April nights could still be chilly, and they’d wrapped themselves in the blankets they had brought from home. James was glad that he hadn’t left his with William. Even though Bess had made it, it was rough and scratchy. Why he thought the army would provide softer blankets, he had no idea.
The cart had hard wooden benches creating a pain in their bums reminded James of his father’s paddlings when he misbehaved. Sitting on his clothes bundle as they bumped along helped a little.
He didn’t want to think about the splinter that embedded itself in his right hand when he grabbed the wooden seat as he was jostled about.

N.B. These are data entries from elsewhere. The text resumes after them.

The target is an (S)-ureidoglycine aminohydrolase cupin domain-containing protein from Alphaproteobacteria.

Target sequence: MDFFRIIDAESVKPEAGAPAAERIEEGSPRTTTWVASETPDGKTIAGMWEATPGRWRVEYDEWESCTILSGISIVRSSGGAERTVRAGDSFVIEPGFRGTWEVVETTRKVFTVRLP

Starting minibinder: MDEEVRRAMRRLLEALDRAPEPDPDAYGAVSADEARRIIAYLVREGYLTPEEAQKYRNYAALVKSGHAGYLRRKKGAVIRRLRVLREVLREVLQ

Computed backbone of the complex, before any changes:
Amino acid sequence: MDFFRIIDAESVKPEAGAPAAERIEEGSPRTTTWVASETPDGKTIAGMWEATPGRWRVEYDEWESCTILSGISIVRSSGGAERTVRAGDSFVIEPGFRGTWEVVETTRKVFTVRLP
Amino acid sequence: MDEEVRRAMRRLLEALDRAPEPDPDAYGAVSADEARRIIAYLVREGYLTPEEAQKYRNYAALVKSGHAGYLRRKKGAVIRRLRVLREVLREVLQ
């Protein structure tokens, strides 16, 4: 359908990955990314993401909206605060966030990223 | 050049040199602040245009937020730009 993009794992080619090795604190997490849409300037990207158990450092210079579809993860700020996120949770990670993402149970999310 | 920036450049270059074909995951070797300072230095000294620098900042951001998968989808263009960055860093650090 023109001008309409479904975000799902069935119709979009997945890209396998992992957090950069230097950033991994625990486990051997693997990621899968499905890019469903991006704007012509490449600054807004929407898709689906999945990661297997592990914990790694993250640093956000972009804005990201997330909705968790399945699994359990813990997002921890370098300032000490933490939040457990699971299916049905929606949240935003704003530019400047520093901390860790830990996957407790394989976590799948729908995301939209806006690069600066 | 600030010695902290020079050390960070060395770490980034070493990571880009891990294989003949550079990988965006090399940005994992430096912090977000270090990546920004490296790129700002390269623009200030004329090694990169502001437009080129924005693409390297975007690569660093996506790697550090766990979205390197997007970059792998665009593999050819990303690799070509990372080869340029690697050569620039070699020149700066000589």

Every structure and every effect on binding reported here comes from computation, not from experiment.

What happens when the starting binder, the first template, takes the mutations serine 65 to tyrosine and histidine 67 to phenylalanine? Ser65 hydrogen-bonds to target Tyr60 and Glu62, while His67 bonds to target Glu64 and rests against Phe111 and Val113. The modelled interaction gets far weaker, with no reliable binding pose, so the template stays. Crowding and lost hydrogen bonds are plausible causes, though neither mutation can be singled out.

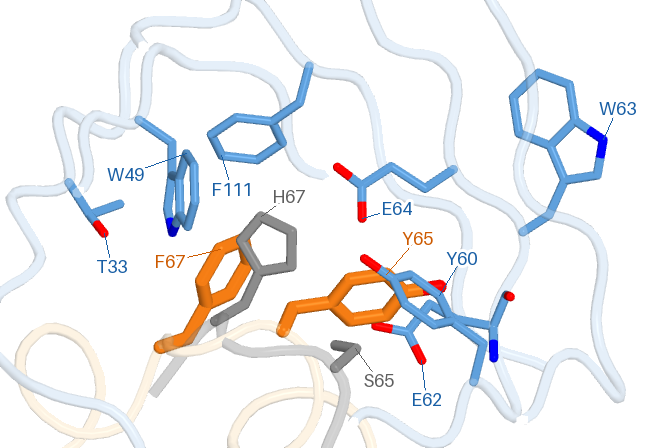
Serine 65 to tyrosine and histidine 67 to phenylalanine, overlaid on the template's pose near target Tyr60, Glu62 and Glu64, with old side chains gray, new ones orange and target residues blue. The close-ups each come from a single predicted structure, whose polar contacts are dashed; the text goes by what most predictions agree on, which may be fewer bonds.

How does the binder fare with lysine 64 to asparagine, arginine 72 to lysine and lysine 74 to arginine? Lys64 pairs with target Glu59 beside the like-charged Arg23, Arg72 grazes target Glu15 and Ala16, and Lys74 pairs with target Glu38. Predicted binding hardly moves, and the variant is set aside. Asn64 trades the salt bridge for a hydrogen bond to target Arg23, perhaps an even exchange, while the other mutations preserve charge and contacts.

On the third day, his hand had become infected. By sucking the infection, then spitting out the pus, it began healing. James said nothing. A brave soldier would not complain.
The recruitment serjeant had promised they would see things they never thought they would see if they stayed at home.

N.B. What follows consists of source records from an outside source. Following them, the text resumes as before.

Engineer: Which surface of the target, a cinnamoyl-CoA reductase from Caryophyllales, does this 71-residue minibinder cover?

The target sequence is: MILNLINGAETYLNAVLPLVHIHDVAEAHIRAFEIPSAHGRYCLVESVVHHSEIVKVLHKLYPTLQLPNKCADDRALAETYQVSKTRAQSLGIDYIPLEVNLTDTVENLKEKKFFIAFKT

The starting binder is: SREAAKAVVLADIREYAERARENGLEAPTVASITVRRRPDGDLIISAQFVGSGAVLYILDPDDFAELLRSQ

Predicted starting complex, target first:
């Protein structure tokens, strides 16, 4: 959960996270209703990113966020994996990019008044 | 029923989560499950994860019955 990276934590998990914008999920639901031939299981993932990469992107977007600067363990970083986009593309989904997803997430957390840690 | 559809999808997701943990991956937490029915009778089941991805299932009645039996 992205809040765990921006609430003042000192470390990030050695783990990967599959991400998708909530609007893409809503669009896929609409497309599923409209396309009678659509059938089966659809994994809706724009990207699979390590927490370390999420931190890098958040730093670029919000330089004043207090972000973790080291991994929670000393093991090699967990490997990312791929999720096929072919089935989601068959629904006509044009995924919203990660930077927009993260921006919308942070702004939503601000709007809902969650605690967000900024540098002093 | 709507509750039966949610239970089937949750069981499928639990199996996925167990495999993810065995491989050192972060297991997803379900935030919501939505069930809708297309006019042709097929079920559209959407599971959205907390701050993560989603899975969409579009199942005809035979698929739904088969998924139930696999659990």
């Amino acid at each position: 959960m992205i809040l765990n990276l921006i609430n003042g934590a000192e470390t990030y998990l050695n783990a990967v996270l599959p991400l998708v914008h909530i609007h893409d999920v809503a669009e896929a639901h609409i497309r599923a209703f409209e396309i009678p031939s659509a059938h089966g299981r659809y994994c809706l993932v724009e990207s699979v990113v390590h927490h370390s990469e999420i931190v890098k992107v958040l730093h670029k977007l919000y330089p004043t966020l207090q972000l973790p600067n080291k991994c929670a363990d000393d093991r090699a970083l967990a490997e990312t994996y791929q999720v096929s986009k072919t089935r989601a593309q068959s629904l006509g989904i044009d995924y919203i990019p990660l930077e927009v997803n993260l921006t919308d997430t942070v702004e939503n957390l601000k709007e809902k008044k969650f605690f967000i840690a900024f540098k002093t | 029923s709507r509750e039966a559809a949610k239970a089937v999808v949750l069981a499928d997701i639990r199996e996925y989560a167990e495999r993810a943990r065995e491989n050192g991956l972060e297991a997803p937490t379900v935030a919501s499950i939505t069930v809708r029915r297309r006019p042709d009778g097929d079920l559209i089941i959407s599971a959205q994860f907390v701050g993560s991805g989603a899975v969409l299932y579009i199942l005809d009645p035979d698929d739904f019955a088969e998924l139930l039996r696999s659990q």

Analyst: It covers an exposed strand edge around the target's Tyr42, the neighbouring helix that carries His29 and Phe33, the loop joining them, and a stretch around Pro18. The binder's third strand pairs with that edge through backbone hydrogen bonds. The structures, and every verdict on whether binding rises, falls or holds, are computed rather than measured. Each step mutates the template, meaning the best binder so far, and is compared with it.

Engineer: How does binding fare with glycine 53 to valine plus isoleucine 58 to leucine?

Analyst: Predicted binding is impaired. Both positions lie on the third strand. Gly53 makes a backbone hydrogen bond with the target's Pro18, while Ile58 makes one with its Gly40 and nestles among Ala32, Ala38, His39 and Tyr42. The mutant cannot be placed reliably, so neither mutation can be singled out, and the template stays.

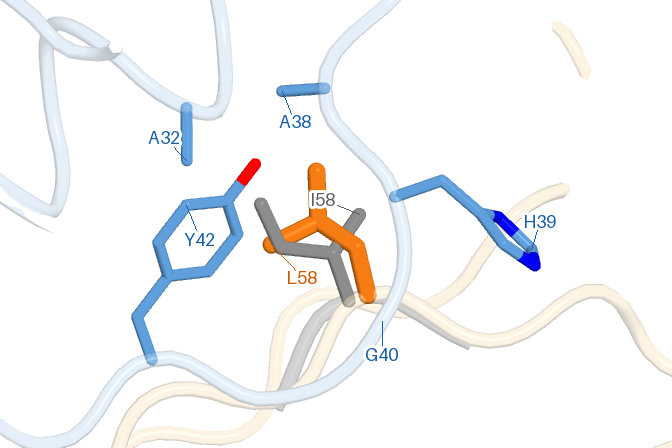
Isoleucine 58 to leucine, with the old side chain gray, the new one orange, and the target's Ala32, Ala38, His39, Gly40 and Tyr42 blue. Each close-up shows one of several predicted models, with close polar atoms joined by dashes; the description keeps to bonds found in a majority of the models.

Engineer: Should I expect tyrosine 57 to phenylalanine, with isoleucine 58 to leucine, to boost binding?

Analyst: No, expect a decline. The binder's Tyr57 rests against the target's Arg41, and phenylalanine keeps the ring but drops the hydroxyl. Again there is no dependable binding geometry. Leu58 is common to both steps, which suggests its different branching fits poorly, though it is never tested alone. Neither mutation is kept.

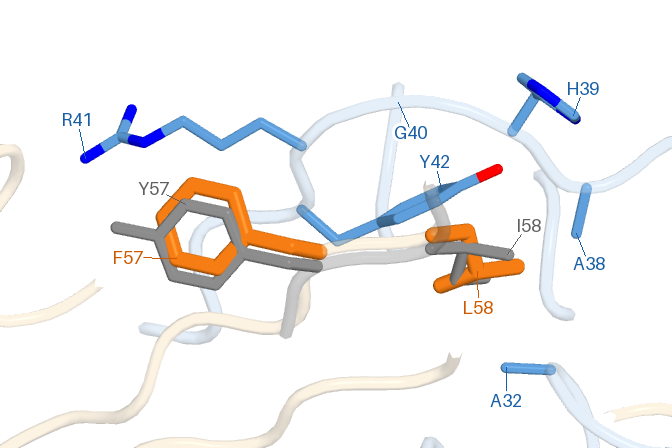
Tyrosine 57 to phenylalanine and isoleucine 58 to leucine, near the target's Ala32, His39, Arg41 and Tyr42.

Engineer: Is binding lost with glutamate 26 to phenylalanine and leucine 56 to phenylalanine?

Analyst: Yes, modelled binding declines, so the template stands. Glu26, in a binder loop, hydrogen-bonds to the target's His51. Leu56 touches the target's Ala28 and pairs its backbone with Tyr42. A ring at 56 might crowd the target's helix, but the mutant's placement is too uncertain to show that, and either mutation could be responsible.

In Newmarket they saw incredibly beautiful horses. “Bred for racing,” Carver said. “Big races since forever.” The ambiance was so different from their first stop in Cambridge.
In Cambridge students dominated the streets, slowing the cart’s progress. Longworth pulled up to a pub/hostel where he’d stayed with recruits on other trips. They found real beds and a bar that served food.
“Look around, but be back before dark,” Serjeant Longworth ordered.
James did just that. The streets were filled with students. A boat floated down the river carrying five students, one in the back pushing it with a stick.
He wasn’t sure how to describe the color of the different university building bricks: white, gray, brown, a mixture. What were the turrets for?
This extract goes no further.